Engineer: “They can make a keg of beer...get completely blasted, and then get super powers”
Witch Hunter: “Clint Eastwood meets the Spanish Inquisition”
Squig Herder: “They have squigs. That's great. They order them around. That's great. Then they have crazy ass squigs, that's even greater.” and “...it's like a nice cuddly meatball with teeth.”
Anyways, after the actual class presentation, there were some questions asked. One person brought up the idea of the “Holy Trinity”. For those that aren't aware of this, it was a term used more in the Everquest days that referenced the requirement to have a Warrior, Enchanter and Cleric for any group, leaving only three spots for anyone else. It has evolved now into more of a “Tank-Healer-Crowd Control” type thing, but still has the same feeling. The Warhammer team really doesn't seem to subscribe to this theory, however, saying that each of the classes will be needed in the group for different things. They've also fixed it by making it so that every class can do noticeable damage while helping to fulfill their main role, be it Tank, melee DPS, ranged DPS, or support.

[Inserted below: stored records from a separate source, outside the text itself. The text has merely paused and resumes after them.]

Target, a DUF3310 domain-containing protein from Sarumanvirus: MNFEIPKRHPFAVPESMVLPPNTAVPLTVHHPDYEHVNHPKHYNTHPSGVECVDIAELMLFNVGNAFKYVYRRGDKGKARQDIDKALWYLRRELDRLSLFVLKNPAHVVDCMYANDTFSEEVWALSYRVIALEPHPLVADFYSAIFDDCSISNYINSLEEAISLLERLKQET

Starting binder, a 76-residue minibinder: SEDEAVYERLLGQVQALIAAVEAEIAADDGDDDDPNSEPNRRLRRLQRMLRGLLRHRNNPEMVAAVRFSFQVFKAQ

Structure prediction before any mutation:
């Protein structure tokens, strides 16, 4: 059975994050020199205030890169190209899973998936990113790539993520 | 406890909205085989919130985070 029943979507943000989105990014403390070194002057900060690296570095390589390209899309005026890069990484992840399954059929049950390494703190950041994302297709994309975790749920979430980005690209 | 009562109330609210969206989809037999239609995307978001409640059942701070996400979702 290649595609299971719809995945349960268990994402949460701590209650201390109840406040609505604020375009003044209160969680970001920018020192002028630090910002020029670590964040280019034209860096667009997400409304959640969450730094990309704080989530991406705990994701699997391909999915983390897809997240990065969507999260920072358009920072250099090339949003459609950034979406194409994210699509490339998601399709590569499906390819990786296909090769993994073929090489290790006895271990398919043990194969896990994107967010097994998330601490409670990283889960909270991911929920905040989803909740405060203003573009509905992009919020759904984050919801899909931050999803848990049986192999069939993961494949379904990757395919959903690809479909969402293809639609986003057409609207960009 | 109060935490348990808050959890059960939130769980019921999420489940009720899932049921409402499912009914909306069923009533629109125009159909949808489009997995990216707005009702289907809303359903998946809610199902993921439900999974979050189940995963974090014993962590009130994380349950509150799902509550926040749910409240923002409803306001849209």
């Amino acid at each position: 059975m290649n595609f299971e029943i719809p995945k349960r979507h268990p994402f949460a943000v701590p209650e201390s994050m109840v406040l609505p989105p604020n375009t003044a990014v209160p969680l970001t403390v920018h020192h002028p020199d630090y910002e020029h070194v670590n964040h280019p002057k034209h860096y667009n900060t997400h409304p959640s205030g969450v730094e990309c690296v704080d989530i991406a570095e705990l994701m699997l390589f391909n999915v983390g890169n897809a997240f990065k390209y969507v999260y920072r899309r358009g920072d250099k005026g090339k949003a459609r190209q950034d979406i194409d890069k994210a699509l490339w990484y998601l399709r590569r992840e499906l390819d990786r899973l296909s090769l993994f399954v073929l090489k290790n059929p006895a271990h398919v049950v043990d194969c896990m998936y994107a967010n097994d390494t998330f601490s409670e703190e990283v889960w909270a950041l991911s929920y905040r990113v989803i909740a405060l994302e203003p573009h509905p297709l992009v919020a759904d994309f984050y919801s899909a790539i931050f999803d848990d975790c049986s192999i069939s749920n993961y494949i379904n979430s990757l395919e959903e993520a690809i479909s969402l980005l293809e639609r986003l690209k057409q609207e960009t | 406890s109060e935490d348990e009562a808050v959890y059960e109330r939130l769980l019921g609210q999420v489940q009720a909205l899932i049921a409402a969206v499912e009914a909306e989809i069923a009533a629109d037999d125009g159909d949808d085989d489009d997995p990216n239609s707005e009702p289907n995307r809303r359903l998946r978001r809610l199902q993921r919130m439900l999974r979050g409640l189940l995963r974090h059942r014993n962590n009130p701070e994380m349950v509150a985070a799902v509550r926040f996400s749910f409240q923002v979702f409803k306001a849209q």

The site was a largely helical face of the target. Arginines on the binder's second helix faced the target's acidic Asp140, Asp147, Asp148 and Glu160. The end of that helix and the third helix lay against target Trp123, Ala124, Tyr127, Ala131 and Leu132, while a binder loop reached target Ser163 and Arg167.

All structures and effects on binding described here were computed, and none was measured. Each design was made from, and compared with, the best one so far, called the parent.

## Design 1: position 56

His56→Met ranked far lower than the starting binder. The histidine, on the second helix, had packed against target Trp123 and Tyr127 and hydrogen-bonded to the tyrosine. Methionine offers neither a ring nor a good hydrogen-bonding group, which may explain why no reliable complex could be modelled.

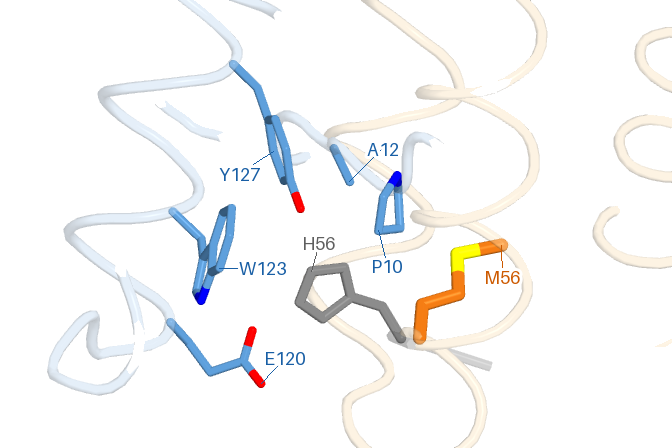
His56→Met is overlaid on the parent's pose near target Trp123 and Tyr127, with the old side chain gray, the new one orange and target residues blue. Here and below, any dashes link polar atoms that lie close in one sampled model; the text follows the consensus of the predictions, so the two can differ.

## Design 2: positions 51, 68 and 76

Also, for people that are concerned, you'll not be forced into any one style of gameplay. You can level up through most any method you choose, be it questing, PvE grinding, PvP killing or any combination of those. However, you'll also not be forced into just one style of play when helping your side to take control of a zone – killing monsters, doing quests, PvPing...pretty much anything you can think of to do in a zone will help to capture it. The team's main goal is to make the game fun for any type of player, but to also encourage the players to go out and do whatever they may be in the mood for on any given day.
In the end, I was happy that I had this chance to attend GamesDay. I wanted to thank Jeff and Paul for their time in the interview and to the rest of the team for showing me that it is possible to have just as much fun while making the game as those that want to play it will have when they get their chance to jump in the world.